Implications for the Future of Reasoning Models
DeepSeek’s work underscores the growing importance of reasoning models in AI research. As the field matures, several key trends and questions emerge:
Open-Source Collaboration:
The release of R1 with open weights and detailed documentation sets a precedent for transparency and collaboration in reasoning research. This openness is expected to accelerate advancements in the field.Economics of AI Models:
The pricing of R1 highlights the potential for affordable reasoning models to democratize access to advanced AI capabilities. However, it also raises questions about the sustainability of such pricing in the long term.Applications of Reasoning Models:
While R1 excels in code and math tasks, its broader applications remain uncertain. Future research will likely explore its utility in diverse domains, from scientific discovery to creative writing.Scaling Laws and Model Size:
The relationship between model size and reasoning capabilities remains a critical area of inquiry. While larger models tend to exhibit better reasoning abilities, the possibility of achieving similar results with smaller, fine-tuned models is an exciting avenue for exploration.
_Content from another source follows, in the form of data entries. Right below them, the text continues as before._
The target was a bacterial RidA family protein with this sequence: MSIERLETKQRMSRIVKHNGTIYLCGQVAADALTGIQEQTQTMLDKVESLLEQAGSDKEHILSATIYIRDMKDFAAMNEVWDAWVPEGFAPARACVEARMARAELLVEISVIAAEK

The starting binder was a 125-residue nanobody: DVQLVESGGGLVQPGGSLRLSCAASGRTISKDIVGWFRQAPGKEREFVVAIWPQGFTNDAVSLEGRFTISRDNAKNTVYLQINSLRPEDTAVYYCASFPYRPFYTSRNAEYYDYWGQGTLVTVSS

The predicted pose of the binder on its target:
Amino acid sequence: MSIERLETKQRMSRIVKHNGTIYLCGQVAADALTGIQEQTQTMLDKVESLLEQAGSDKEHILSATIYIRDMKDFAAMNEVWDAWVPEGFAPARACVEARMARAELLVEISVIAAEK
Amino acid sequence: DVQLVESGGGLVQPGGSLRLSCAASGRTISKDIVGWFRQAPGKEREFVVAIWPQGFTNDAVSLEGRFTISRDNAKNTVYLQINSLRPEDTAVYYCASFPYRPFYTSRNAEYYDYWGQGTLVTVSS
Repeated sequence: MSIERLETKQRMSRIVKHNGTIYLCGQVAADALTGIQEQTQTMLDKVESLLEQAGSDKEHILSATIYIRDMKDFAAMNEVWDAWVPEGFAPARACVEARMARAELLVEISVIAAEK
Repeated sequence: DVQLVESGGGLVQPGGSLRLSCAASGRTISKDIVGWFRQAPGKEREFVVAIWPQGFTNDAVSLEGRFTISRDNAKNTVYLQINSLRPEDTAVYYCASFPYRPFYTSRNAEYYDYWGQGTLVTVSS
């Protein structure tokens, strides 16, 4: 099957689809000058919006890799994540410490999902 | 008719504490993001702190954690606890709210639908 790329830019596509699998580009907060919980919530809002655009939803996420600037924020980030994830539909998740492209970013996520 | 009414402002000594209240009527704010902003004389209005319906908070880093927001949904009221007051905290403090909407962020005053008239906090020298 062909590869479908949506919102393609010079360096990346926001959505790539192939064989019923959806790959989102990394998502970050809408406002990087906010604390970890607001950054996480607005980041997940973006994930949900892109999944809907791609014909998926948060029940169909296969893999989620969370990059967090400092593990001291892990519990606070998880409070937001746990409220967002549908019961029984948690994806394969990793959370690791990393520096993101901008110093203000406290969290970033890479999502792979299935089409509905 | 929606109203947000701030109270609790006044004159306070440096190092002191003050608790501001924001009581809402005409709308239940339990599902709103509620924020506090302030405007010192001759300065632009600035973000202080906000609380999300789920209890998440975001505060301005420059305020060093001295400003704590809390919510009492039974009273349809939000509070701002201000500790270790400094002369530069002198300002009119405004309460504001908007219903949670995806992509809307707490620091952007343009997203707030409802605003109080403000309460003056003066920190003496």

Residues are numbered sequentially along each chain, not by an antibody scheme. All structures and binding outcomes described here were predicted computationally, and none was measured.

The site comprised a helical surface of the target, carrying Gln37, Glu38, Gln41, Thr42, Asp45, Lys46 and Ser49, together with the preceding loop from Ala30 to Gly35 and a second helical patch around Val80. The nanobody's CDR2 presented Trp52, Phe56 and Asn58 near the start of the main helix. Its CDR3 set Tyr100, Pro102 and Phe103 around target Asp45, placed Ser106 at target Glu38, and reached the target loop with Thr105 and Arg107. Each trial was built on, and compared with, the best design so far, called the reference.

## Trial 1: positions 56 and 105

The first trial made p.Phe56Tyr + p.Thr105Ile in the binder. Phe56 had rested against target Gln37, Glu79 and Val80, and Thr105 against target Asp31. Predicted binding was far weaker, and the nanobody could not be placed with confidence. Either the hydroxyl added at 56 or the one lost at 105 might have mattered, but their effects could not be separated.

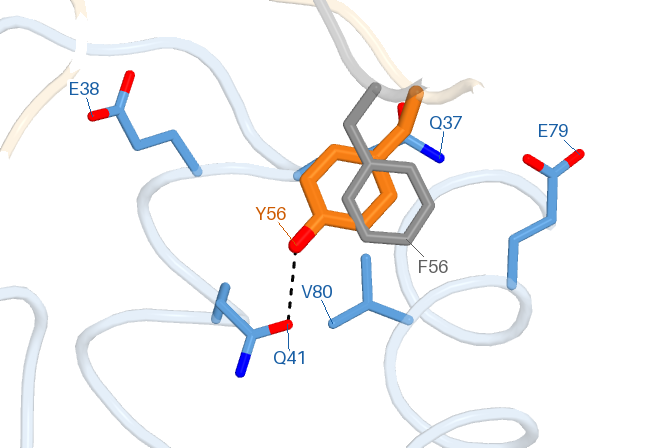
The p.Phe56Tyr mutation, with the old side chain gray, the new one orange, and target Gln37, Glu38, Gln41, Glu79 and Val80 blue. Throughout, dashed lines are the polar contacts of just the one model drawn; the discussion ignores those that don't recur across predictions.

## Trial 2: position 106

Conclusion: A New Era for Reasoning AI
The release of DeepSeek R1 marks a pivotal moment in AI research, providing a roadmap for reasoning model development and highlighting the potential of open-source innovation. By combining advanced RL techniques with transparency and affordability, DeepSeek has set a new standard for the industry. As researchers and developers build on this foundation, the coming years promise unprecedented progress in reasoning AI, unlocking new possibilities for applications across disciplines.